TASK GOAL
Beginning at the top of the data below, write out every line exactly until you reach the line with "structure tokens, strides", and include that line.

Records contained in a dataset
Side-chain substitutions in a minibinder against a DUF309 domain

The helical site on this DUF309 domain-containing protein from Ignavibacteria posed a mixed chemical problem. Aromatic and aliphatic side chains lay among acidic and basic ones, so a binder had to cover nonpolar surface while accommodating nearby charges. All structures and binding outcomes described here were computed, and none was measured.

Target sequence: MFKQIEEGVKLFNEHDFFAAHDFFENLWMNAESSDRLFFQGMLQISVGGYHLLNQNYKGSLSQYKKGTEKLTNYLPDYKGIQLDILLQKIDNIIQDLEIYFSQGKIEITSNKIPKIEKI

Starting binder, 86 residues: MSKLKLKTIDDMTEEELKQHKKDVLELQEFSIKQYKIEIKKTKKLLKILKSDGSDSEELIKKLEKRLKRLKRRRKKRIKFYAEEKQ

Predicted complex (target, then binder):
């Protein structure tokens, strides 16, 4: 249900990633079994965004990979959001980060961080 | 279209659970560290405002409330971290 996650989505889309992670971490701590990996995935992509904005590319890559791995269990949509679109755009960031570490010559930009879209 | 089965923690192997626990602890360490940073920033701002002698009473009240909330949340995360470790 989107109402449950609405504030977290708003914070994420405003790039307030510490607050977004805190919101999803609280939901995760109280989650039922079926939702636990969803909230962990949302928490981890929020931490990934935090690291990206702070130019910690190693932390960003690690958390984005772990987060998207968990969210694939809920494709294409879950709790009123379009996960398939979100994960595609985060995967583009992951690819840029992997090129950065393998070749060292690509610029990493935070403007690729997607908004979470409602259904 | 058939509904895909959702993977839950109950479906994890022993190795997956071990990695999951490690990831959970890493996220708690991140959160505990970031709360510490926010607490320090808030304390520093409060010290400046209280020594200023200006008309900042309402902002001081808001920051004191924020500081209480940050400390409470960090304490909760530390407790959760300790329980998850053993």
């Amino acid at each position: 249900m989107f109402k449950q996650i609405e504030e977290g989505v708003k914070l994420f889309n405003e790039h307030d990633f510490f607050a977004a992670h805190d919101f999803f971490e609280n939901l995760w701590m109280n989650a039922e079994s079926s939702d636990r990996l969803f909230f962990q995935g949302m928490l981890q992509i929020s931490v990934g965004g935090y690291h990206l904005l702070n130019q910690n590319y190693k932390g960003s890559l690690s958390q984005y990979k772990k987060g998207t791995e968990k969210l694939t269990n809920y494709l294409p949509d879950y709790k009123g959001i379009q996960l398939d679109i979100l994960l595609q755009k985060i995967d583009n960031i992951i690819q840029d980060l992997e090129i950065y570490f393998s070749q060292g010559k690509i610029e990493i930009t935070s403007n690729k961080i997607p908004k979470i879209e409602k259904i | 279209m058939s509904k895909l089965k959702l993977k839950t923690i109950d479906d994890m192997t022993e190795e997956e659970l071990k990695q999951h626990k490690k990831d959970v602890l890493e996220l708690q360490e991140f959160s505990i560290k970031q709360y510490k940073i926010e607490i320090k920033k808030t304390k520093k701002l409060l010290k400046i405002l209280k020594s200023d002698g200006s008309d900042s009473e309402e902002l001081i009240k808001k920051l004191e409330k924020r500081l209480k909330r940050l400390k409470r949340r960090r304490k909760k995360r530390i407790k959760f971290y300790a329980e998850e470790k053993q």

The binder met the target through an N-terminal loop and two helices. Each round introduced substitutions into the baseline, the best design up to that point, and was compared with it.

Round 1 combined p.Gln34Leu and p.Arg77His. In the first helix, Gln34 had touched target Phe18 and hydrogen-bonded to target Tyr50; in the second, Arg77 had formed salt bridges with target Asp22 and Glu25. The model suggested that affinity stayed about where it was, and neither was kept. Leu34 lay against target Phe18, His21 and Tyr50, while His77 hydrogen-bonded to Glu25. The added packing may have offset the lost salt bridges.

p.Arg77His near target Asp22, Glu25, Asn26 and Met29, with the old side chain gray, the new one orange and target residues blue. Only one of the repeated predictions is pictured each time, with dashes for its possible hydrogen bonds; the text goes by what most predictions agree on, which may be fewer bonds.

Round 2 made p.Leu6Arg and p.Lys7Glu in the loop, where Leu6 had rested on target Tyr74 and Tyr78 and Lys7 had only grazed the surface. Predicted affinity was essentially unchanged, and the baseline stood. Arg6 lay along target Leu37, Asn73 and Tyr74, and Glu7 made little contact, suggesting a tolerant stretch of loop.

ANSWER AREA
Side-chain substitutions in a minibinder against a DUF309 domain

The helical site on this DUF309 domain-containing protein from Ignavibacteria posed a mixed chemical problem. Aromatic and aliphatic side chains lay among acidic and basic ones, so a binder had to cover nonpolar surface while accommodating nearby charges. All structures and binding outcomes described here were computed, and none was measured.

Target sequence: MFKQIEEGVKLFNEHDFFAAHDFFENLWMNAESSDRLFFQGMLQISVGGYHLLNQNYKGSLSQYKKGTEKLTNYLPDYKGIQLDILLQKIDNIIQDLEIYFSQGKIEITSNKIPKIEKI

Starting binder, 86 residues: MSKLKLKTIDDMTEEELKQHKKDVLELQEFSIKQYKIEIKKTKKLLKILKSDGSDSEELIKKLEKRLKRLKRRRKKRIKFYAEEKQ

Predicted complex (target, then binder):
């Protein structure tokens, strides 16, 4: 249900990633079994965004990979959001980060961080 | 279209659970560290405002409330971290 996650989505889309992670971490701590990996995935992509904005590319890559791995269990949509679109755009960031570490010559930009879209 | 089965923690192997626990602890360490940073920033701002002698009473009240909330949340995360470790 989107109402449950609405504030977290708003914070994420405003790039307030510490607050977004805190919101999803609280939901995760109280989650039922079926939702636990969803909230962990949302928490981890929020931490990934935090690291990206702070130019910690190693932390960003690690958390984005772990987060998207968990969210694939809920494709294409879950709790009123379009996960398939979100994960595609985060995967583009992951690819840029992997090129950065393998070749060292690509610029990493935070403007690729997607908004979470409602259904 | 058939509904895909959702993977839950109950479906994890022993190795997956071990990695999951490690990831959970890493996220708690991140959160505990970031709360510490926010607490320090808030304390520093409060010290400046209280020594200023200006008309900042309402902002001081808001920051004191924020500081209480940050400390409470960090304490909760530390407790959760300790329980998850053993």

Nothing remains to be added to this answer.